*ACTIVITY*
Return each line below exactly as it reads, and omit any image in it.

*EXERCISE INPUT*
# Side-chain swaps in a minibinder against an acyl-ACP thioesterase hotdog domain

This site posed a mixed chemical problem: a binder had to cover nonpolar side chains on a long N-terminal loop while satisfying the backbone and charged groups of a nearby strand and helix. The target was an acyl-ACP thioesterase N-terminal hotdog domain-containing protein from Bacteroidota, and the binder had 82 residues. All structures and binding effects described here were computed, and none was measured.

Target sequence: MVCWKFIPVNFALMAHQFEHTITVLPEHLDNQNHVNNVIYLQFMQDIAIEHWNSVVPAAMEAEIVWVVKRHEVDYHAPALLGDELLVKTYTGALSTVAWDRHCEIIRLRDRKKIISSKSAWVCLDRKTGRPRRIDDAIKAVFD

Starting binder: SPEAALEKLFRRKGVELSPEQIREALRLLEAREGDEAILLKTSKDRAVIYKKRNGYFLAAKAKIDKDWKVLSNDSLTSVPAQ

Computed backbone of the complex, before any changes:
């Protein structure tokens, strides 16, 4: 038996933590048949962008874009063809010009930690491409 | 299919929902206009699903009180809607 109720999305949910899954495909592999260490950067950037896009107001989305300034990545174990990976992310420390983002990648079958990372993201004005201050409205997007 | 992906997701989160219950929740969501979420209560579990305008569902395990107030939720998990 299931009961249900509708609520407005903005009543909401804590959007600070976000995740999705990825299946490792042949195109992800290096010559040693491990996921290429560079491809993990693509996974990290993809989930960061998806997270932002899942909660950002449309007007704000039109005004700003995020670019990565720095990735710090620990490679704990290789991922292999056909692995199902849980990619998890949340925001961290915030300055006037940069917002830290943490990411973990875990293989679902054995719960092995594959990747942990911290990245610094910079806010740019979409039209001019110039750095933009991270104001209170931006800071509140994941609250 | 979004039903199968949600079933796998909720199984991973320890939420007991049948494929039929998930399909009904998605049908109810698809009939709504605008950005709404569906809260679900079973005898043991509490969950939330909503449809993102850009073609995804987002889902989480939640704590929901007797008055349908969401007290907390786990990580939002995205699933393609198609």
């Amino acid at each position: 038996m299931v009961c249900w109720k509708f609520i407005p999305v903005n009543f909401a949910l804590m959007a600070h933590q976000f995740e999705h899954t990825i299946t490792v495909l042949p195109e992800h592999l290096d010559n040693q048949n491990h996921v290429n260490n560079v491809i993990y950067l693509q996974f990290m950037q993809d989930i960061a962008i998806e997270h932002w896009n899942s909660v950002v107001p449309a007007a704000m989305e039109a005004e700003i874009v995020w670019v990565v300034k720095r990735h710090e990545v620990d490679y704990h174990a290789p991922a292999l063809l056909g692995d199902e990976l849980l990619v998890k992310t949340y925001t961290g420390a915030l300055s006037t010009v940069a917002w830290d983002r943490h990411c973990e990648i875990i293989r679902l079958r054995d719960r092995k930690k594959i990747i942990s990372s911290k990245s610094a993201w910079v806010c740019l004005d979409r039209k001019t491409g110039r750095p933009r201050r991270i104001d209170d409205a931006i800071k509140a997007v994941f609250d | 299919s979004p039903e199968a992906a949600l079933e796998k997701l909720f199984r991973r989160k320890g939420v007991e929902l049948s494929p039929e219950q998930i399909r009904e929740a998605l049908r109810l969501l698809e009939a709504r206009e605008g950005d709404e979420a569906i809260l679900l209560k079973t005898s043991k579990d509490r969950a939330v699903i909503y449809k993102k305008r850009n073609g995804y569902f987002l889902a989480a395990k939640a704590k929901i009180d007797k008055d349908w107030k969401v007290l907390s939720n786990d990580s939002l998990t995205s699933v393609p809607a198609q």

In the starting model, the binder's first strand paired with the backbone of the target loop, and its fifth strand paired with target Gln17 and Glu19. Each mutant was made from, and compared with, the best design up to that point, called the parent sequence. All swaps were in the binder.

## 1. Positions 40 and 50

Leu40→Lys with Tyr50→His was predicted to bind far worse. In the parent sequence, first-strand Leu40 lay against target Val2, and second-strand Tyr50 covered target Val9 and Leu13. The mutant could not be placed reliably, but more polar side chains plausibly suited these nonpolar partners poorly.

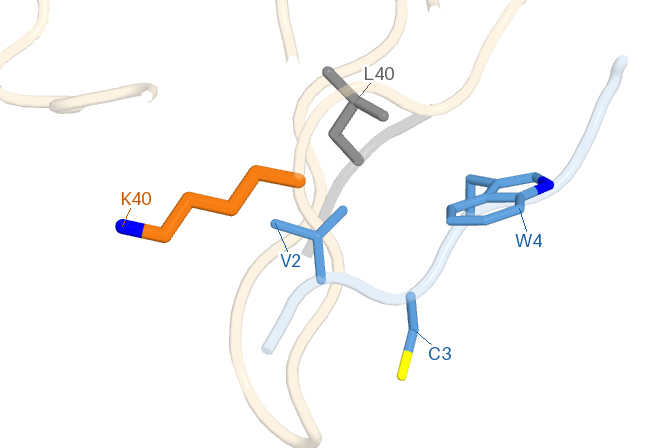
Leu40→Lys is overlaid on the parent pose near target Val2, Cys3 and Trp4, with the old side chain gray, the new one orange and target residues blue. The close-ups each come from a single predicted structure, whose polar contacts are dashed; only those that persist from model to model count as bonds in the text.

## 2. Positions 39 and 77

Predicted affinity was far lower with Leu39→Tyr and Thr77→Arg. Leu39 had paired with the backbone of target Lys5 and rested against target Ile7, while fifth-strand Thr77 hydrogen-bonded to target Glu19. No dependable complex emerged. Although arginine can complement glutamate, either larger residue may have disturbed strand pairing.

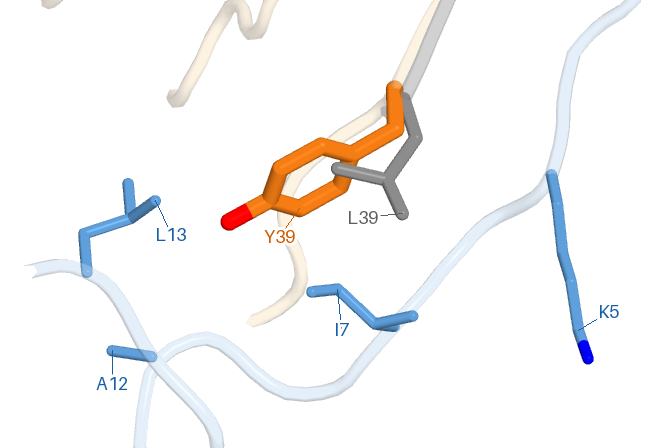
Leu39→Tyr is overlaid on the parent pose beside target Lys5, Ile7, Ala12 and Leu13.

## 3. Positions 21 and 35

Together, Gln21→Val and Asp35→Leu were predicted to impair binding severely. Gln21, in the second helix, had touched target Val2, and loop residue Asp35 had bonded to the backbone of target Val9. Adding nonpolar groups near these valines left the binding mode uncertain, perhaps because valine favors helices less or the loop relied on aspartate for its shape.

*YOUR RESPONSE*
# Side-chain swaps in a minibinder against an acyl-ACP thioesterase hotdog domain

This site posed a mixed chemical problem: a binder had to cover nonpolar side chains on a long N-terminal loop while satisfying the backbone and charged groups of a nearby strand and helix. The target was an acyl-ACP thioesterase N-terminal hotdog domain-containing protein from Bacteroidota, and the binder had 82 residues. All structures and binding effects described here were computed, and none was measured.

Target sequence: MVCWKFIPVNFALMAHQFEHTITVLPEHLDNQNHVNNVIYLQFMQDIAIEHWNSVVPAAMEAEIVWVVKRHEVDYHAPALLGDELLVKTYTGALSTVAWDRHCEIIRLRDRKKIISSKSAWVCLDRKTGRPRRIDDAIKAVFD

Starting binder: SPEAALEKLFRRKGVELSPEQIREALRLLEAREGDEAILLKTSKDRAVIYKKRNGYFLAAKAKIDKDWKVLSNDSLTSVPAQ

Computed backbone of the complex, before any changes:
């Protein structure tokens, strides 16, 4: 038996933590048949962008874009063809010009930690491409 | 299919929902206009699903009180809607 109720999305949910899954495909592999260490950067950037896009107001989305300034990545174990990976992310420390983002990648079958990372993201004005201050409205997007 | 992906997701989160219950929740969501979420209560579990305008569902395990107030939720998990 299931009961249900509708609520407005903005009543909401804590959007600070976000995740999705990825299946490792042949195109992800290096010559040693491990996921290429560079491809993990693509996974990290993809989930960061998806997270932002899942909660950002449309007007704000039109005004700003995020670019990565720095990735710090620990490679704990290789991922292999056909692995199902849980990619998890949340925001961290915030300055006037940069917002830290943490990411973990875990293989679902054995719960092995594959990747942990911290990245610094910079806010740019979409039209001019110039750095933009991270104001209170931006800071509140994941609250 | 979004039903199968949600079933796998909720199984991973320890939420007991049948494929039929998930399909009904998605049908109810698809009939709504605008950005709404569906809260679900079973005898043991509490969950939330909503449809993102850009073609995804987002889902989480939640704590929901007797008055349908969401007290907390786990990580939002995205699933393609198609």
């Amino acid at each position: 038996m299931v009961c249900w109720k509708f609520i407005p999305v903005n009543f909401a949910l804590m959007a600070h933590q976000f995740e999705h899954t990825i299946t490792v495909l042949p195109e992800h592999l290096d010559n040693q048949n491990h996921v290429n260490n560079v491809i993990y950067l693509q996974f990290m950037q993809d989930i960061a962008i998806e997270h932002w896009n899942s909660v950002v107001p449309a007007a704000m989305e039109a005004e700003i874009v995020w670019v990565v300034k720095r990735h710090e990545v620990d490679y704990h174990a290789p991922a292999l063809l056909g692995d199902e990976l849980l990619v998890k992310t949340y925001t961290g420390a915030l300055s006037t010009v940069a917002w830290d983002r943490h990411c973990e990648i875990i293989r679902l079958r054995d719960r092995k930690k594959i990747i942990s990372s911290k990245s610094a993201w910079v806010c740019l004005d979409r039209k001019t491409g110039r750095p933009r201050r991270i104001d209170d409205a931006i800071k509140a997007v994941f609250d | 299919s979004p039903e199968a992906a949600l079933e796998k997701l909720f199984r991973r989160k320890g939420v007991e929902l049948s494929p039929e219950q998930i399909r009904e929740a998605l049908r109810l969501l698809e009939a709504r206009e605008g950005d709404e979420a569906i809260l679900l209560k079973t005898s043991k579990d509490r969950a939330v699903i909503y449809k993102k305008r850009n073609g995804y569902f987002l889902a989480a395990k939640a704590k929901i009180d007797k008055d349908w107030k969401v007290l907390s939720n786990d990580s939002l998990t995205s699933v393609p809607a198609q």

In the starting model, the binder's first strand paired with the backbone of the target loop, and its fifth strand paired with target Gln17 and Glu19. Each mutant was made from, and compared with, the best design up to that point, called the parent sequence. All swaps were in the binder.

## 1. Positions 40 and 50

Leu40→Lys with Tyr50→His was predicted to bind far worse. In the parent sequence, first-strand Leu40 lay against target Val2, and second-strand Tyr50 covered target Val9 and Leu13. The mutant could not be placed reliably, but more polar side chains plausibly suited these nonpolar partners poorly.

Leu40→Lys is overlaid on the parent pose near target Val2, Cys3 and Trp4, with the old side chain gray, the new one orange and target residues blue. The close-ups each come from a single predicted structure, whose polar contacts are dashed; only those that persist from model to model count as bonds in the text.

## 2. Positions 39 and 77

Predicted affinity was far lower with Leu39→Tyr and Thr77→Arg. Leu39 had paired with the backbone of target Lys5 and rested against target Ile7, while fifth-strand Thr77 hydrogen-bonded to target Glu19. No dependable complex emerged. Although arginine can complement glutamate, either larger residue may have disturbed strand pairing.

Leu39→Tyr is overlaid on the parent pose beside target Lys5, Ile7, Ala12 and Leu13.

## 3. Positions 21 and 35

Together, Gln21→Val and Asp35→Leu were predicted to impair binding severely. Gln21, in the second helix, had touched target Val2, and loop residue Asp35 had bonded to the backbone of target Val9. Adding nonpolar groups near these valines left the binding mode uncertain, perhaps because valine favors helices less or the loop relied on aspartate for its shape.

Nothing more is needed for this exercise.